Required work => Lines from the first one down to the one containing "Target, small ribosomal" in the data below are the only ones needed; please return them exactly, both ends included.

Supplied records =>
=== Section Start ===

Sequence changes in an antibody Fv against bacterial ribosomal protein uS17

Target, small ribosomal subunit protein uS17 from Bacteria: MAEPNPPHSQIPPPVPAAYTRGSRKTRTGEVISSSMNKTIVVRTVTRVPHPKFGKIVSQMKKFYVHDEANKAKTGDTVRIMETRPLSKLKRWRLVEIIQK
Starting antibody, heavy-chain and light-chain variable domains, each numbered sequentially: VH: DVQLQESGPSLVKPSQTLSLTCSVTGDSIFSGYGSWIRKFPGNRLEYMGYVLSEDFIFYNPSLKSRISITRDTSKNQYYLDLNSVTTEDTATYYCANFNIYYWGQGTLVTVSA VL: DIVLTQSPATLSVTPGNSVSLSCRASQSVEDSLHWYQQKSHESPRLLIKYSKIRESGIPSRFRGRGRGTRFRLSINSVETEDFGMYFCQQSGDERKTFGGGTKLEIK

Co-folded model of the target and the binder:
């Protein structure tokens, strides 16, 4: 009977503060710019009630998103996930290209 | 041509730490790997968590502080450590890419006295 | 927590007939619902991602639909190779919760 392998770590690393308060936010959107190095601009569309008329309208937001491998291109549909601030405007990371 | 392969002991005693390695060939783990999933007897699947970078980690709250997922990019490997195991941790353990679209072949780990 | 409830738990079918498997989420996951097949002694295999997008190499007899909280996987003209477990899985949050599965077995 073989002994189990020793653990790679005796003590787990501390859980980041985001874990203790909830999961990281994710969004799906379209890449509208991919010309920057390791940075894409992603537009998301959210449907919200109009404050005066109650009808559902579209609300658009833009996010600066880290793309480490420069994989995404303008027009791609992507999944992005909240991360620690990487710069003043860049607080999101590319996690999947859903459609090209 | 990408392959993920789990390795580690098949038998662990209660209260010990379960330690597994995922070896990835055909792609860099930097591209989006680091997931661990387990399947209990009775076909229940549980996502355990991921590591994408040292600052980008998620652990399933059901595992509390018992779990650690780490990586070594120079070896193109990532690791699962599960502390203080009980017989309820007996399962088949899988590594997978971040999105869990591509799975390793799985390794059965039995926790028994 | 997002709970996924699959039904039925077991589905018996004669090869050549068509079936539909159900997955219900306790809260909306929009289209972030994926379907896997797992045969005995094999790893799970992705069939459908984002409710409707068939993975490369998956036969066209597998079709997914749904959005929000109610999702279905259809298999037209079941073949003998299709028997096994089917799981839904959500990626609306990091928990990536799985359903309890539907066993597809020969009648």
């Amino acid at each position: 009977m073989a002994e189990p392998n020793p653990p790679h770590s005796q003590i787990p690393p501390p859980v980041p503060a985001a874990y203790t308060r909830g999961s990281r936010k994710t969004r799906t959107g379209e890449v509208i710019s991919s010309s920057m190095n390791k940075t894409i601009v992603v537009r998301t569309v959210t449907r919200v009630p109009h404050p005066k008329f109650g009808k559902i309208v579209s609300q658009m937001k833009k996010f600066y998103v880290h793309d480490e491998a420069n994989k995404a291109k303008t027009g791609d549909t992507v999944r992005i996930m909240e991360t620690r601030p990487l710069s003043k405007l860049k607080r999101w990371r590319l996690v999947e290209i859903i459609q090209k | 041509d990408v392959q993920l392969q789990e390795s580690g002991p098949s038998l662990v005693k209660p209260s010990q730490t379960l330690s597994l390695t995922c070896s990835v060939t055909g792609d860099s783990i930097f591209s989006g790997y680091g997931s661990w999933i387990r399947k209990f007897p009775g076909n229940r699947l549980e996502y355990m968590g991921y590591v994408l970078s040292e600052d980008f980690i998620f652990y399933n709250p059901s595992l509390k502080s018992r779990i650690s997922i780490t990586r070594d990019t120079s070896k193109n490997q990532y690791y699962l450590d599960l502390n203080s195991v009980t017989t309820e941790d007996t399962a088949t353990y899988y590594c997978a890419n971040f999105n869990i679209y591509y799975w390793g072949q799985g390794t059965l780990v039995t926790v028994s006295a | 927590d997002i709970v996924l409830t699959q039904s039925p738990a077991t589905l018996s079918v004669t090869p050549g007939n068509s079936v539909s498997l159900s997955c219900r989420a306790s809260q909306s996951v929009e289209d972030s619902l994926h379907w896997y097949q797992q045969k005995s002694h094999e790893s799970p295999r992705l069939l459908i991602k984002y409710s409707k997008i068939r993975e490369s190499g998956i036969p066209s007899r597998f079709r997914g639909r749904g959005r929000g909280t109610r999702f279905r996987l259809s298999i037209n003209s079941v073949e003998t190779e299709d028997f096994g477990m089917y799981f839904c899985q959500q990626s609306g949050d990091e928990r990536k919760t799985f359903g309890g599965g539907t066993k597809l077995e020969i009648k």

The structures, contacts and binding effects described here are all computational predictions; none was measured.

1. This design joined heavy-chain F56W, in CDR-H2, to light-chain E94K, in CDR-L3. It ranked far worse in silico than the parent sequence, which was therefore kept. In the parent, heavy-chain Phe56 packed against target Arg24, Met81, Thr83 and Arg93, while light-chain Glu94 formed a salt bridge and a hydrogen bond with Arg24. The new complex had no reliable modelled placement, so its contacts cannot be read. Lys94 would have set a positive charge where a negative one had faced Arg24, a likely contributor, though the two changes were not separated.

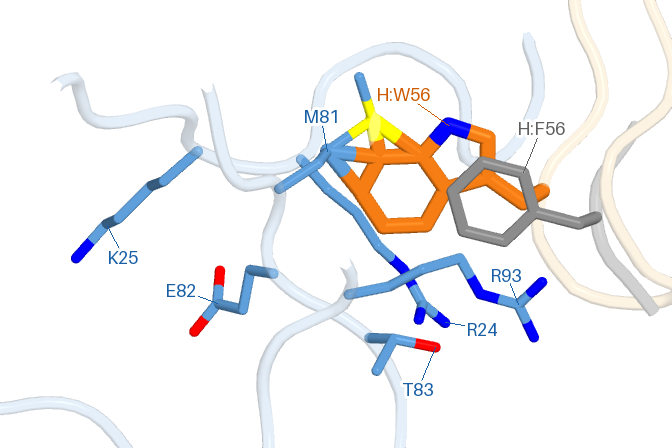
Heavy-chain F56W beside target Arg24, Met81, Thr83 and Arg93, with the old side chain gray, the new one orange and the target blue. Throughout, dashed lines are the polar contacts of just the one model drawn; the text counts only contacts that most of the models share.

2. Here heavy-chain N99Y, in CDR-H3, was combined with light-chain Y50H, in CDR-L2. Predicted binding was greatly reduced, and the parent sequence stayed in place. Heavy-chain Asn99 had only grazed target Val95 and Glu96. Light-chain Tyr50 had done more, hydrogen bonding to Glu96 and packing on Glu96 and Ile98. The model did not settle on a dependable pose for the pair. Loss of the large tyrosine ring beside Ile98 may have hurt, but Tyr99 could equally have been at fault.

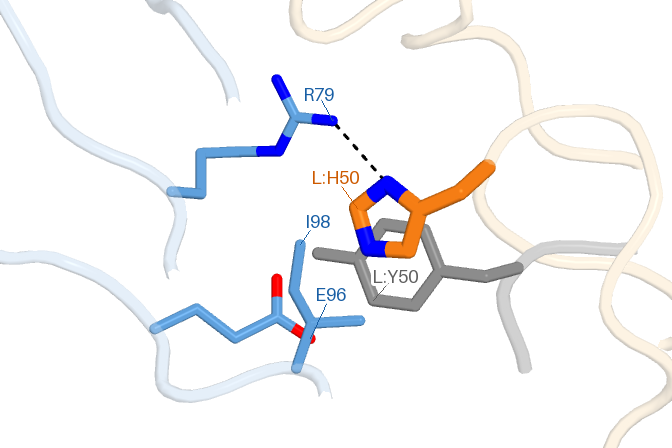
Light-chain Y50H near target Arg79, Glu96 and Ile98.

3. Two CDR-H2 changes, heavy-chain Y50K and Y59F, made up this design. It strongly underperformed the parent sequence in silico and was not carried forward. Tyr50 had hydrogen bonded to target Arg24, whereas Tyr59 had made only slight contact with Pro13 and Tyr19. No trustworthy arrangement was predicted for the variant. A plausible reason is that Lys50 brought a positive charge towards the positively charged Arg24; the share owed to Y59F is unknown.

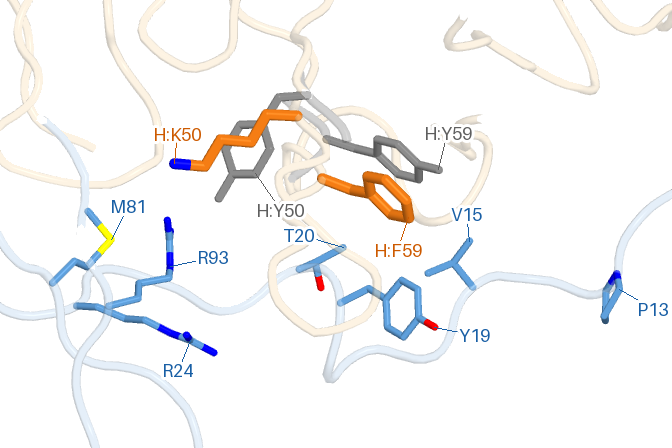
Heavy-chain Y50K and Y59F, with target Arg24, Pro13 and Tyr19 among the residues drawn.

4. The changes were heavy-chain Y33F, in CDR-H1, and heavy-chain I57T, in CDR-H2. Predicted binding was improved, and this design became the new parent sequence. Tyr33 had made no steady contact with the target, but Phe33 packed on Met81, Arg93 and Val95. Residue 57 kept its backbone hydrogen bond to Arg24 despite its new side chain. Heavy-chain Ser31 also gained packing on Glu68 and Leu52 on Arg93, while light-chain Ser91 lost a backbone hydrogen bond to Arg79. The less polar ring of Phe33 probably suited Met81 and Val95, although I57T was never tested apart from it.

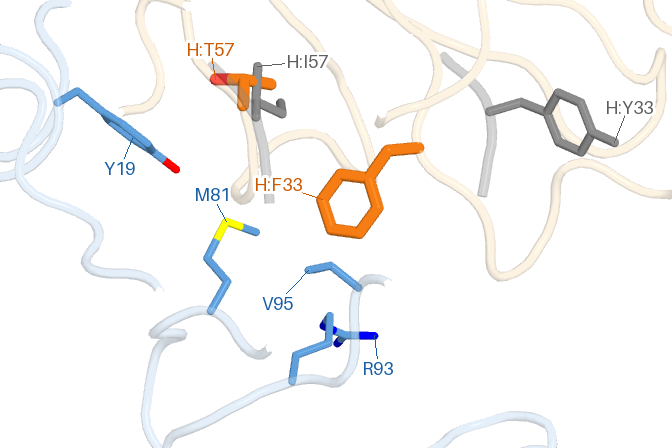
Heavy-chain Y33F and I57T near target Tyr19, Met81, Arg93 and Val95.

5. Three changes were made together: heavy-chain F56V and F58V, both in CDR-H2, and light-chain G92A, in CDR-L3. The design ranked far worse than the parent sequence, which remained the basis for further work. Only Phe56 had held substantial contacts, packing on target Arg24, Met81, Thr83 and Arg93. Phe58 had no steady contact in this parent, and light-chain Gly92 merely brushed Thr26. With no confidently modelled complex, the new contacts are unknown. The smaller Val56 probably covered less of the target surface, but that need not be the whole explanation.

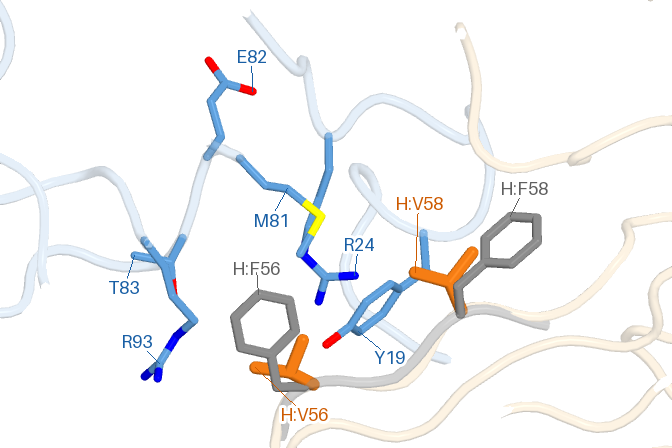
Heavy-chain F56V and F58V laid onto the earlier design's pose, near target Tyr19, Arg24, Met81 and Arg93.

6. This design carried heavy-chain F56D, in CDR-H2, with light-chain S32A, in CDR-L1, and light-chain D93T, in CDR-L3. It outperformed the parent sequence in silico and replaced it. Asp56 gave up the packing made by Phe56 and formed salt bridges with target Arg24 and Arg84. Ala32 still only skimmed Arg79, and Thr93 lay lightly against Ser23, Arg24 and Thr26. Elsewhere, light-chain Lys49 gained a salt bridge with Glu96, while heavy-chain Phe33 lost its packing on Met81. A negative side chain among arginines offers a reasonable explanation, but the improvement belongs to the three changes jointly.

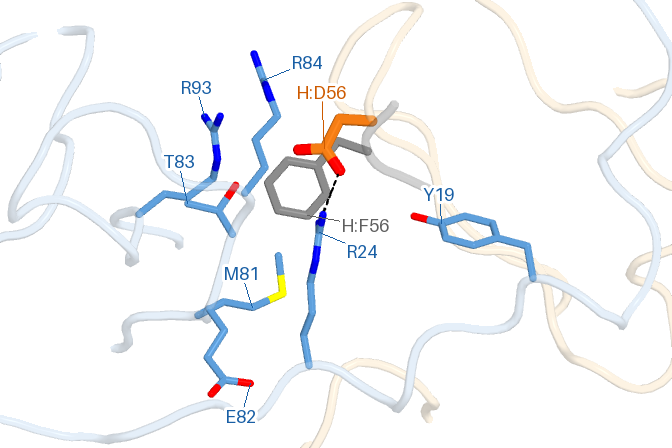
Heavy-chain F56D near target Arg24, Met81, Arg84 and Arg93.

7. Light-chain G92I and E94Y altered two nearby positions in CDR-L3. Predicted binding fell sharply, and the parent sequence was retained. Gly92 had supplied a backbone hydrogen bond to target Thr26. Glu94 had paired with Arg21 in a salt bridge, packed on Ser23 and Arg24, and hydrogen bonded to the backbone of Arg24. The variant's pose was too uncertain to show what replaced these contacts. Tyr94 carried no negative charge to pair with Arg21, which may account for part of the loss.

=== Section End ===

Exercise response =>
Sequence changes in an antibody Fv against bacterial ribosomal protein uS17

Target, small ribosomal subunit protein uS17 from Bacteria: MAEPNPPHSQIPPPVPAAYTRGSRKTRTGEVISSSMNKTIVVRTVTRVPHPKFGKIVSQMKKFYVHDEANKAKTGDTVRIMETRPLSKLKRWRLVEIIQK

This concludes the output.